■ Dataset entries:

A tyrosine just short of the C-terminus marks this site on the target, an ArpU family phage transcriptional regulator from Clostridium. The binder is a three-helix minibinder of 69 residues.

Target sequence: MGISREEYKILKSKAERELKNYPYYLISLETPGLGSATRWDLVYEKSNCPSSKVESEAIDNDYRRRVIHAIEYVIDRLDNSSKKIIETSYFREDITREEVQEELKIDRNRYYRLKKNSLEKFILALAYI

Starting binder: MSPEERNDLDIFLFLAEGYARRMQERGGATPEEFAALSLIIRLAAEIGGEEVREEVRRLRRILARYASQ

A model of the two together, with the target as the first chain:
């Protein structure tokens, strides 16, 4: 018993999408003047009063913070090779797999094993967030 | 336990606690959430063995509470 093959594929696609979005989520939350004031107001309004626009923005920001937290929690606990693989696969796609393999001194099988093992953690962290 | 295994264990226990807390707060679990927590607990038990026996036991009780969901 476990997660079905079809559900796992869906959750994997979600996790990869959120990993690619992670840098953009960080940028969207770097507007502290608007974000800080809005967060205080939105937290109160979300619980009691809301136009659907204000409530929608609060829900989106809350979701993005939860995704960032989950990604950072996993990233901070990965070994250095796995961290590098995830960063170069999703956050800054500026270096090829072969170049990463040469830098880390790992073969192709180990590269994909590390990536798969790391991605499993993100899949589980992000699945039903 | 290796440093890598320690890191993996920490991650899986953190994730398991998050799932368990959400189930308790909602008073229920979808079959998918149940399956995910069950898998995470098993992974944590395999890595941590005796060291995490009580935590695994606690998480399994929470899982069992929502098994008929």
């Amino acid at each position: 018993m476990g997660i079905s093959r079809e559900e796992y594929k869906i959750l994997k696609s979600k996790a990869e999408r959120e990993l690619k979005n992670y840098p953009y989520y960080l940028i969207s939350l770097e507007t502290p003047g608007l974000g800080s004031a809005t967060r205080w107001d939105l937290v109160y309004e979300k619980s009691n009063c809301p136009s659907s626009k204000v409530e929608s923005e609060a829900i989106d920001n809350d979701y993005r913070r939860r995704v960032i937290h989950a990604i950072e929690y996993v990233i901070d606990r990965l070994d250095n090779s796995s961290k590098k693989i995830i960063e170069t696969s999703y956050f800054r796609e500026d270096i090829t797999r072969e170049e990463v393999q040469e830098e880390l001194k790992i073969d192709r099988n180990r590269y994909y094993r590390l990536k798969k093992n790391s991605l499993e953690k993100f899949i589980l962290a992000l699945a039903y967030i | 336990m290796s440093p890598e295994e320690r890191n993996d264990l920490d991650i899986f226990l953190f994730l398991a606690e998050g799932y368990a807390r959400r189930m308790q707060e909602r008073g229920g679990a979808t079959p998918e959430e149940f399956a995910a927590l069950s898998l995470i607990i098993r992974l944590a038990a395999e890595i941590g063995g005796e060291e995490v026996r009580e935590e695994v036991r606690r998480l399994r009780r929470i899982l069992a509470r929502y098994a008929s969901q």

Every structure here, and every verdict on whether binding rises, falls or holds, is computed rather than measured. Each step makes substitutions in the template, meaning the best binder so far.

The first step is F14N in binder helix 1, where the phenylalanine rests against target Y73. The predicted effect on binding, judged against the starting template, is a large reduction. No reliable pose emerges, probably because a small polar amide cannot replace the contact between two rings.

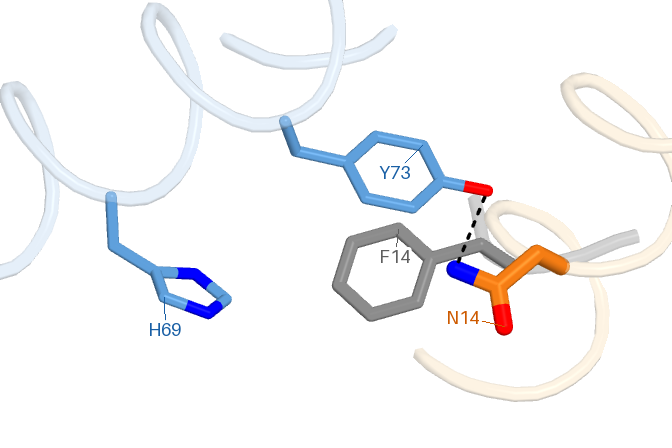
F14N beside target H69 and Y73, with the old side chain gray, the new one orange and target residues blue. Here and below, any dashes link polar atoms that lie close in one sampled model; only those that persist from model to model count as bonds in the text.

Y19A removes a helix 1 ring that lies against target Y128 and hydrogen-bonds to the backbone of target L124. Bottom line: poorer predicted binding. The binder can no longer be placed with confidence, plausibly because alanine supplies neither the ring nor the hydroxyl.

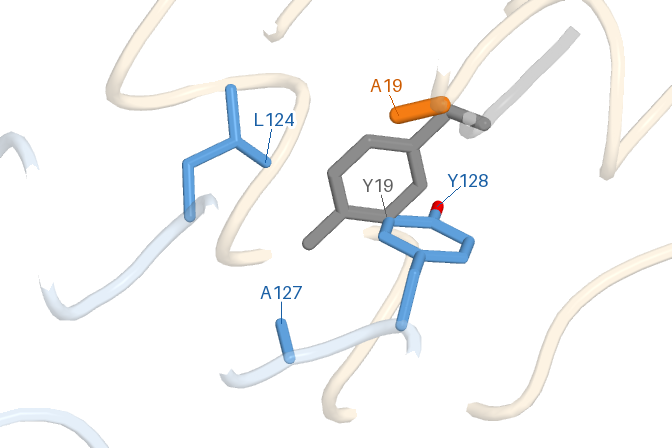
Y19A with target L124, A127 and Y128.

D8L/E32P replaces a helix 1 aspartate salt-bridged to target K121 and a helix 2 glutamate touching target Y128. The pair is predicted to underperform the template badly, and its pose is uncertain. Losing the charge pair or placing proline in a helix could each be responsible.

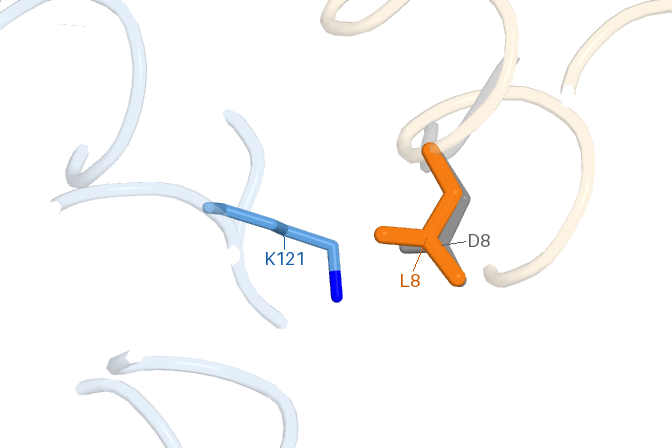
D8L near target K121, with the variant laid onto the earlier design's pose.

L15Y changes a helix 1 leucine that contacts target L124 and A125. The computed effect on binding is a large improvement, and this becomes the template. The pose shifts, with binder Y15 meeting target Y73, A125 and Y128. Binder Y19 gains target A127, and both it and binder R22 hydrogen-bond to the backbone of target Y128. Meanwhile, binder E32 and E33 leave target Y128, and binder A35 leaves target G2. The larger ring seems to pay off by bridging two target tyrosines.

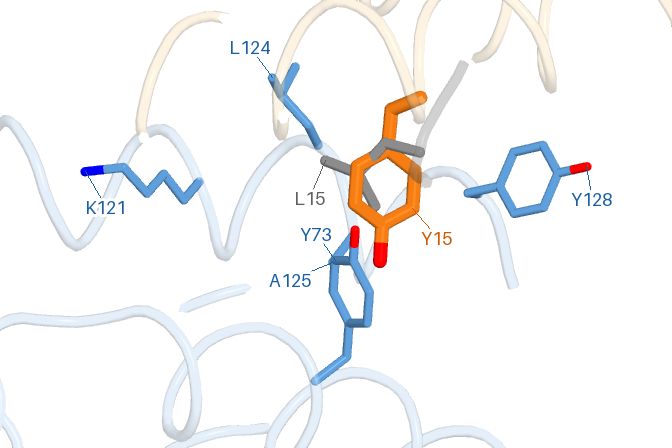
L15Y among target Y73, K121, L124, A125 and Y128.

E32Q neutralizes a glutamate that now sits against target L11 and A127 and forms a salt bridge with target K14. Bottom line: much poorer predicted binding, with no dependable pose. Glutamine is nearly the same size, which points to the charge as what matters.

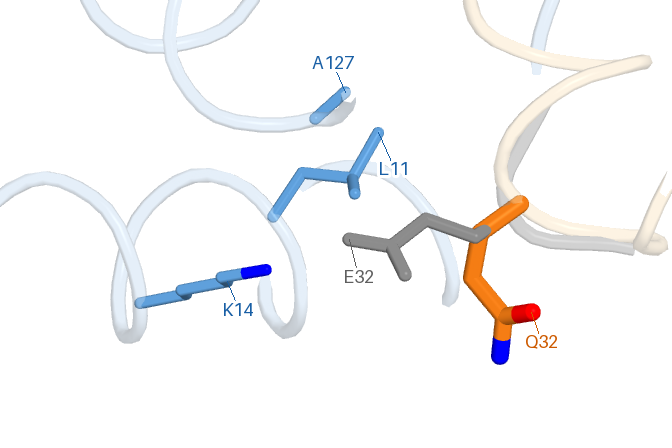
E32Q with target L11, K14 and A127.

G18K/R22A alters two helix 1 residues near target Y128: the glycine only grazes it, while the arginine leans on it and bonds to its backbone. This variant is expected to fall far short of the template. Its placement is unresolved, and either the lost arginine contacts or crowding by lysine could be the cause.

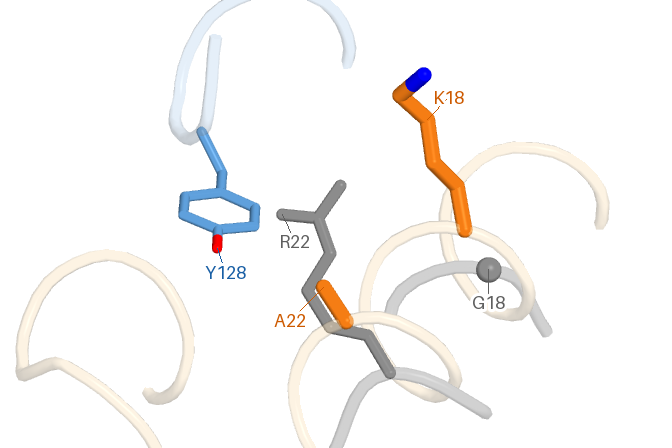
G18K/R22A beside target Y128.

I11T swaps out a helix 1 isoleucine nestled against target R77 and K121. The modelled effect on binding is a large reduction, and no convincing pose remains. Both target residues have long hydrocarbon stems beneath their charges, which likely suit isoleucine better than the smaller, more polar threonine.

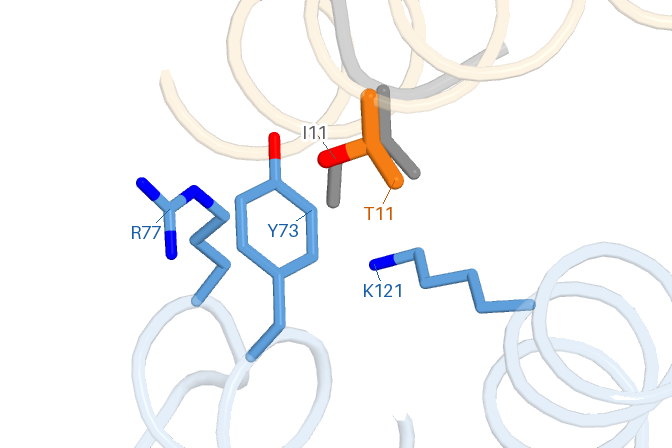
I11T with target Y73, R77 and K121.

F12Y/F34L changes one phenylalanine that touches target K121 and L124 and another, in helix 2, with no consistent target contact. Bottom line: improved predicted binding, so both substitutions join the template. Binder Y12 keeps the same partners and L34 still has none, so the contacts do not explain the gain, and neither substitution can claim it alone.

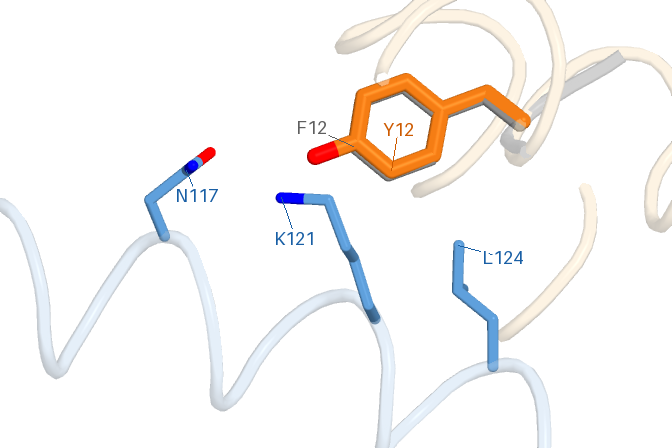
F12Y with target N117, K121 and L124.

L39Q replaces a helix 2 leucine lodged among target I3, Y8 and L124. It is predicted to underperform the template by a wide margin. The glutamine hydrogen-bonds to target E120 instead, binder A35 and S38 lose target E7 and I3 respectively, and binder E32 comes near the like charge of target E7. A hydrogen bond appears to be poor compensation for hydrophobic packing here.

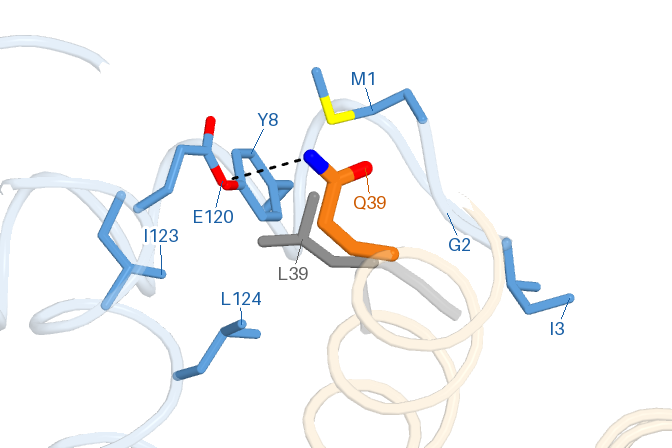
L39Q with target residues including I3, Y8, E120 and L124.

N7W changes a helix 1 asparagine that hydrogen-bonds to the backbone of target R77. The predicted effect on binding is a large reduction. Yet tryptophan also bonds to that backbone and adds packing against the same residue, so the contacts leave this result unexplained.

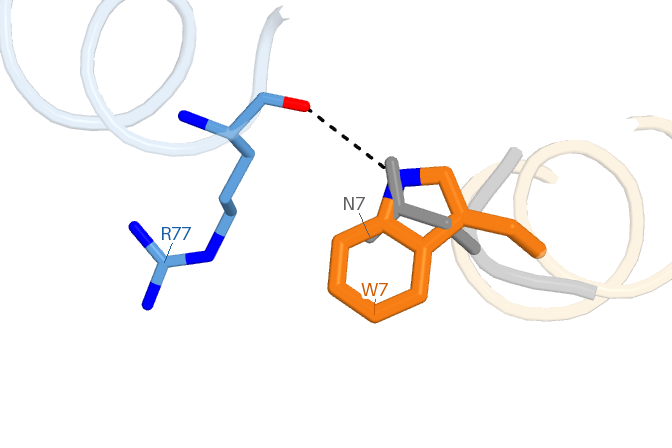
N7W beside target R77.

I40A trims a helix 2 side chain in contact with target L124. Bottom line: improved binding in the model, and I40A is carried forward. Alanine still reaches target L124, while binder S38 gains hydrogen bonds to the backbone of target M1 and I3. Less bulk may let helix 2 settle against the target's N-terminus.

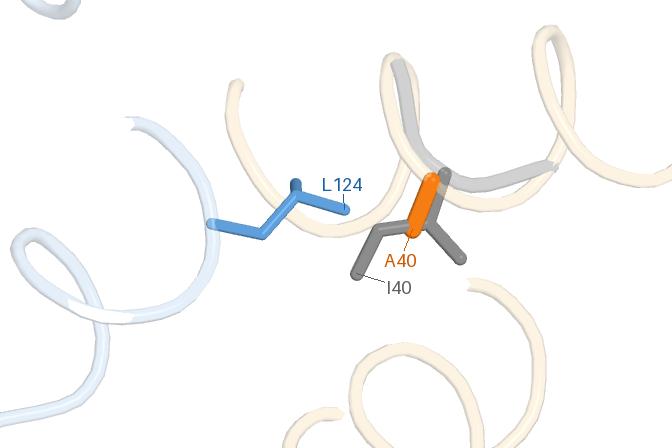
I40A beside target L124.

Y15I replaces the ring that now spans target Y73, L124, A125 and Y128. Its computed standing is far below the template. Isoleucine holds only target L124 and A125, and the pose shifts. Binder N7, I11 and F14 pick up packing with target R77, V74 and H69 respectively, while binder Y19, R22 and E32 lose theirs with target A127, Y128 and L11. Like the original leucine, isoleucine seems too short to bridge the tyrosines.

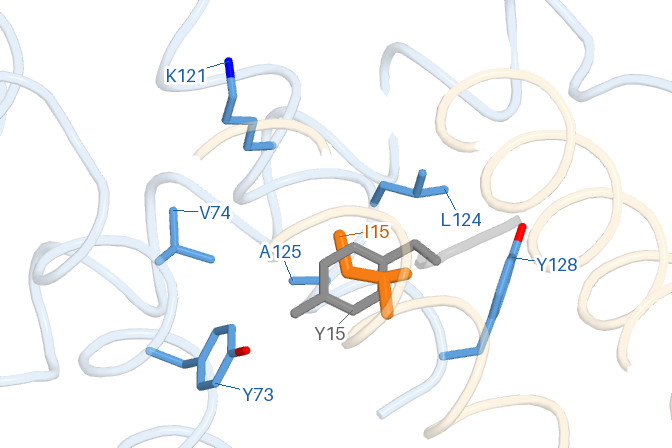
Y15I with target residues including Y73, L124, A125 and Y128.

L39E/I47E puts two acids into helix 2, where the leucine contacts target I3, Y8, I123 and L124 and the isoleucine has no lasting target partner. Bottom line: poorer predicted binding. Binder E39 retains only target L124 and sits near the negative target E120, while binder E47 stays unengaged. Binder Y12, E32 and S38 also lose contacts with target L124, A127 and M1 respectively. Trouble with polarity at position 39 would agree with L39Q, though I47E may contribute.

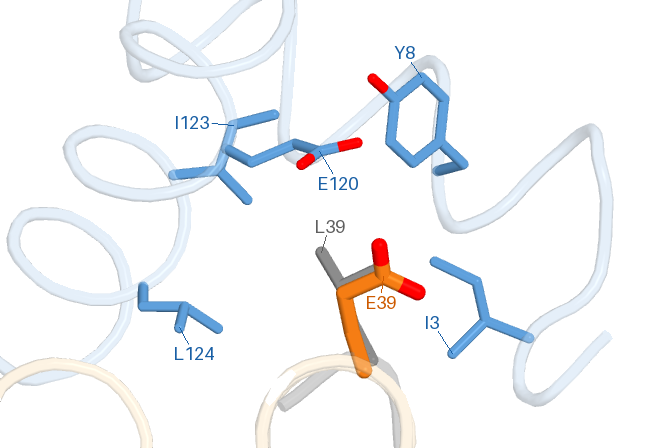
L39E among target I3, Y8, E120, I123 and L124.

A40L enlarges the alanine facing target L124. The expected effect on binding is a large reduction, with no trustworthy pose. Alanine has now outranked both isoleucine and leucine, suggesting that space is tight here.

■ Exercise instructions:
Transcribe, exactly and without additions, the lines of the records above, beginning with the line that contains "acid at each" and ending with the line that contains "The first step", both included.

■ Result of the exercise:
């Amino acid at each position: 018993m476990g997660i079905s093959r079809e559900e796992y594929k869906i959750l994997k696609s979600k996790a990869e999408r959120e990993l690619k979005n992670y840098p953009y989520y960080l940028i969207s939350l770097e507007t502290p003047g608007l974000g800080s004031a809005t967060r205080w107001d939105l937290v109160y309004e979300k619980s009691n009063c809301p136009s659907s626009k204000v409530e929608s923005e609060a829900i989106d920001n809350d979701y993005r913070r939860r995704v960032i937290h989950a990604i950072e929690y996993v990233i901070d606990r990965l070994d250095n090779s796995s961290k590098k693989i995830i960063e170069t696969s999703y956050f800054r796609e500026d270096i090829t797999r072969e170049e990463v393999q040469e830098e880390l001194k790992i073969d192709r099988n180990r590269y994909y094993r590390l990536k798969k093992n790391s991605l499993e953690k993100f899949i589980l962290a992000l699945a039903y967030i | 336990m290796s440093p890598e295994e320690r890191n993996d264990l920490d991650i899986f226990l953190f994730l398991a606690e998050g799932y368990a807390r959400r189930m308790q707060e909602r008073g229920g679990a979808t079959p998918e959430e149940f399956a995910a927590l069950s898998l995470i607990i098993r992974l944590a038990a395999e890595i941590g063995g005796e060291e995490v026996r009580e935590e695994v036991r606690r998480l399994r009780r929470i899982l069992a509470r929502y098994a008929s969901q």

Every structure here, and every verdict on whether binding rises, falls or holds, is computed rather than measured. Each step makes substitutions in the template, meaning the best binder so far.

The first step is F14N in binder helix 1, where the phenylalanine rests against target Y73. The predicted effect on binding, judged against the starting template, is a large reduction. No reliable pose emerges, probably because a small polar amide cannot replace the contact between two rings.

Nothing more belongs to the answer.